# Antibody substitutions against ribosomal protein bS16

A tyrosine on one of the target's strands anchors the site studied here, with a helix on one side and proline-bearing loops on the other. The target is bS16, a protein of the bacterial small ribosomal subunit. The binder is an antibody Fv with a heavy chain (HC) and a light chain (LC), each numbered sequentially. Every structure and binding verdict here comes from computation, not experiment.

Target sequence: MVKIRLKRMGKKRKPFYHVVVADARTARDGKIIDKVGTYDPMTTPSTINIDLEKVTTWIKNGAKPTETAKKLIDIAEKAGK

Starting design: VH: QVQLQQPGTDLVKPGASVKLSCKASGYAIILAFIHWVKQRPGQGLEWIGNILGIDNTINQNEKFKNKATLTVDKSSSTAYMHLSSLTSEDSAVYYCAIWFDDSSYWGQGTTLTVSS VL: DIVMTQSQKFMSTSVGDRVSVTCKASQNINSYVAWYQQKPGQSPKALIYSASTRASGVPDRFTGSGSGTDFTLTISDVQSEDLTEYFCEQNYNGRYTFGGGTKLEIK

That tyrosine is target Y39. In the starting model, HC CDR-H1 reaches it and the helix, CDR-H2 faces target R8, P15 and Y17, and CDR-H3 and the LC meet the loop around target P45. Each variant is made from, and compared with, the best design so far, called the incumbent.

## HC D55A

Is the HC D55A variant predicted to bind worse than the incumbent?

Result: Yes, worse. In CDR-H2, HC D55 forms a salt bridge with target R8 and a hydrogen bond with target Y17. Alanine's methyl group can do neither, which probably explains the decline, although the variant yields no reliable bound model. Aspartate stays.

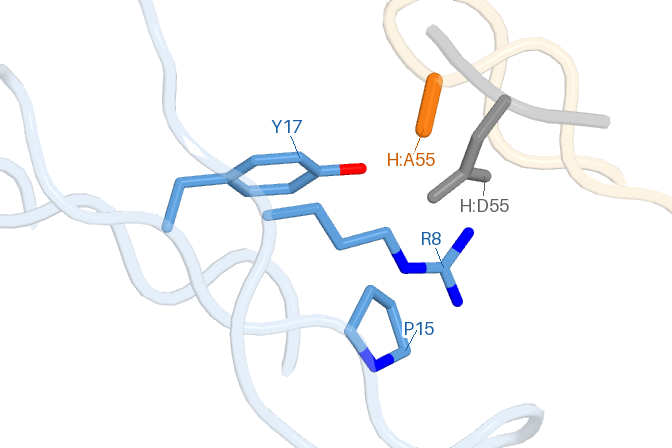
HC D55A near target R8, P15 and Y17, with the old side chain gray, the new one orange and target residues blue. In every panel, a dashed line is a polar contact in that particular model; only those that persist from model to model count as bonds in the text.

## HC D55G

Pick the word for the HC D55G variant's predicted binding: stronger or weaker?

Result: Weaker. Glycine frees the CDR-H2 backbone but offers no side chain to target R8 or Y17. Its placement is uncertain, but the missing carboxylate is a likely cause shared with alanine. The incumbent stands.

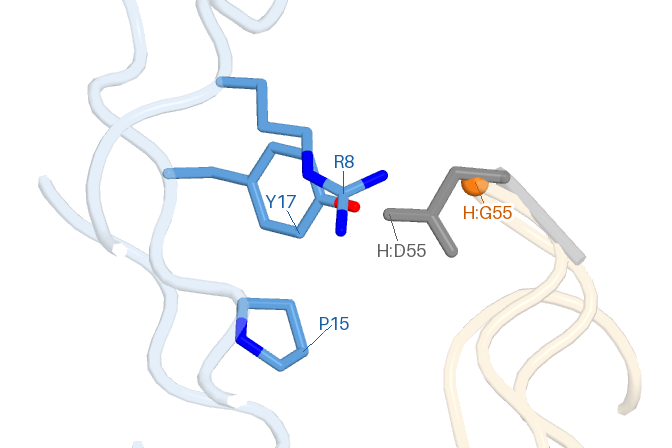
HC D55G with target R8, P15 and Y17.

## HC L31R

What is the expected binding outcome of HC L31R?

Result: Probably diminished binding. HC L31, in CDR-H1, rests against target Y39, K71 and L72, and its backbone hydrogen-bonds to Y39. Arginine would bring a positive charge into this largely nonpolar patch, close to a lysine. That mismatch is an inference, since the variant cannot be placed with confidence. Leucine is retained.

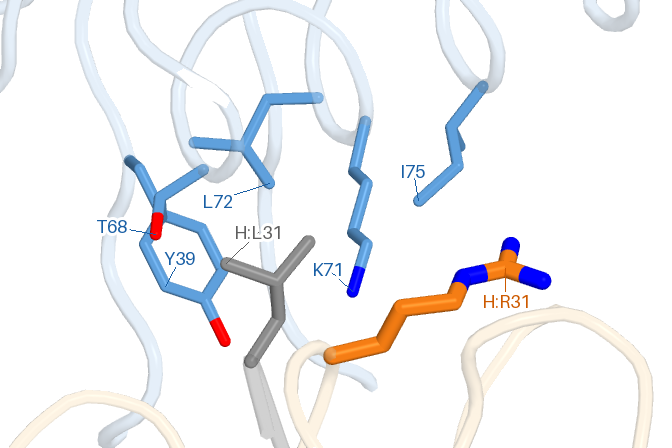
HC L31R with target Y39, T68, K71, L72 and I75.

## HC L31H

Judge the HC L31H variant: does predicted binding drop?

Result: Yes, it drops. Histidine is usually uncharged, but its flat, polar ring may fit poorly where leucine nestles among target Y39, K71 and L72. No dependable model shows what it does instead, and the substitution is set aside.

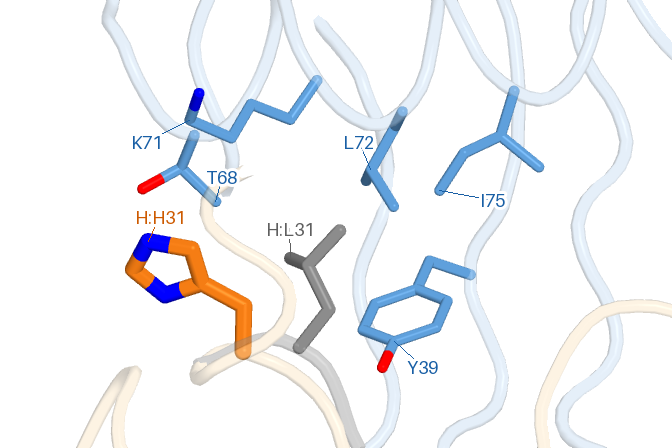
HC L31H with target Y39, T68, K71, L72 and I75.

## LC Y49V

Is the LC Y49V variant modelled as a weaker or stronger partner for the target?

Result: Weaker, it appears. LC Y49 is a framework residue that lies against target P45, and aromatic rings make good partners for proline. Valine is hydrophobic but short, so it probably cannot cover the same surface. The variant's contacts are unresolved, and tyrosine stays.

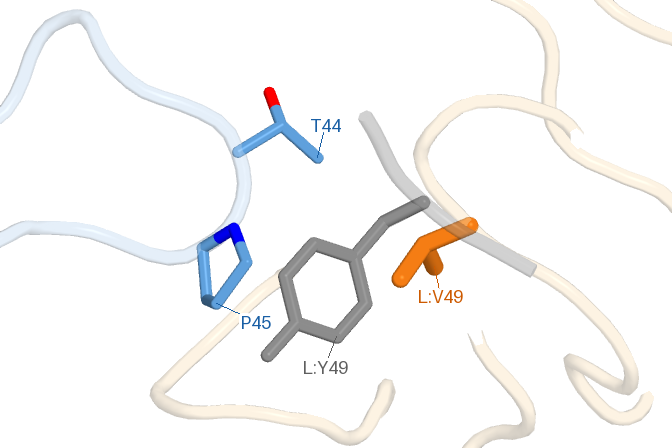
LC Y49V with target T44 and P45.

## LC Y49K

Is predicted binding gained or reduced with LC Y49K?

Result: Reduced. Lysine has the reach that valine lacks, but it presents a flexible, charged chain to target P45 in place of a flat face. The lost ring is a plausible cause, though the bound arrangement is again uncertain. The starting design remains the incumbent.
════════════════
▶ Aim of the task:
Start at the line containing "Pick the word" above and stop at the line containing "Is the LC Y49V". Output those lines exactly, both included, but none of the pictures.

▶ Task solution:
Pick the word for the HC D55G variant's predicted binding: stronger or weaker?

Result: Weaker. Glycine frees the CDR-H2 backbone but offers no side chain to target R8 or Y17. Its placement is uncertain, but the missing carboxylate is a likely cause shared with alanine. The incumbent stands.

HC D55G with target R8, P15 and Y17.

## HC L31R

What is the expected binding outcome of HC L31R?

Result: Probably diminished binding. HC L31, in CDR-H1, rests against target Y39, K71 and L72, and its backbone hydrogen-bonds to Y39. Arginine would bring a positive charge into this largely nonpolar patch, close to a lysine. That mismatch is an inference, since the variant cannot be placed with confidence. Leucine is retained.

HC L31R with target Y39, T68, K71, L72 and I75.

## HC L31H

Judge the HC L31H variant: does predicted binding drop?

Result: Yes, it drops. Histidine is usually uncharged, but its flat, polar ring may fit poorly where leucine nestles among target Y39, K71 and L72. No dependable model shows what it does instead, and the substitution is set aside.

HC L31H with target Y39, T68, K71, L72 and I75.

## LC Y49V

Is the LC Y49V variant modelled as a weaker or stronger partner for the target?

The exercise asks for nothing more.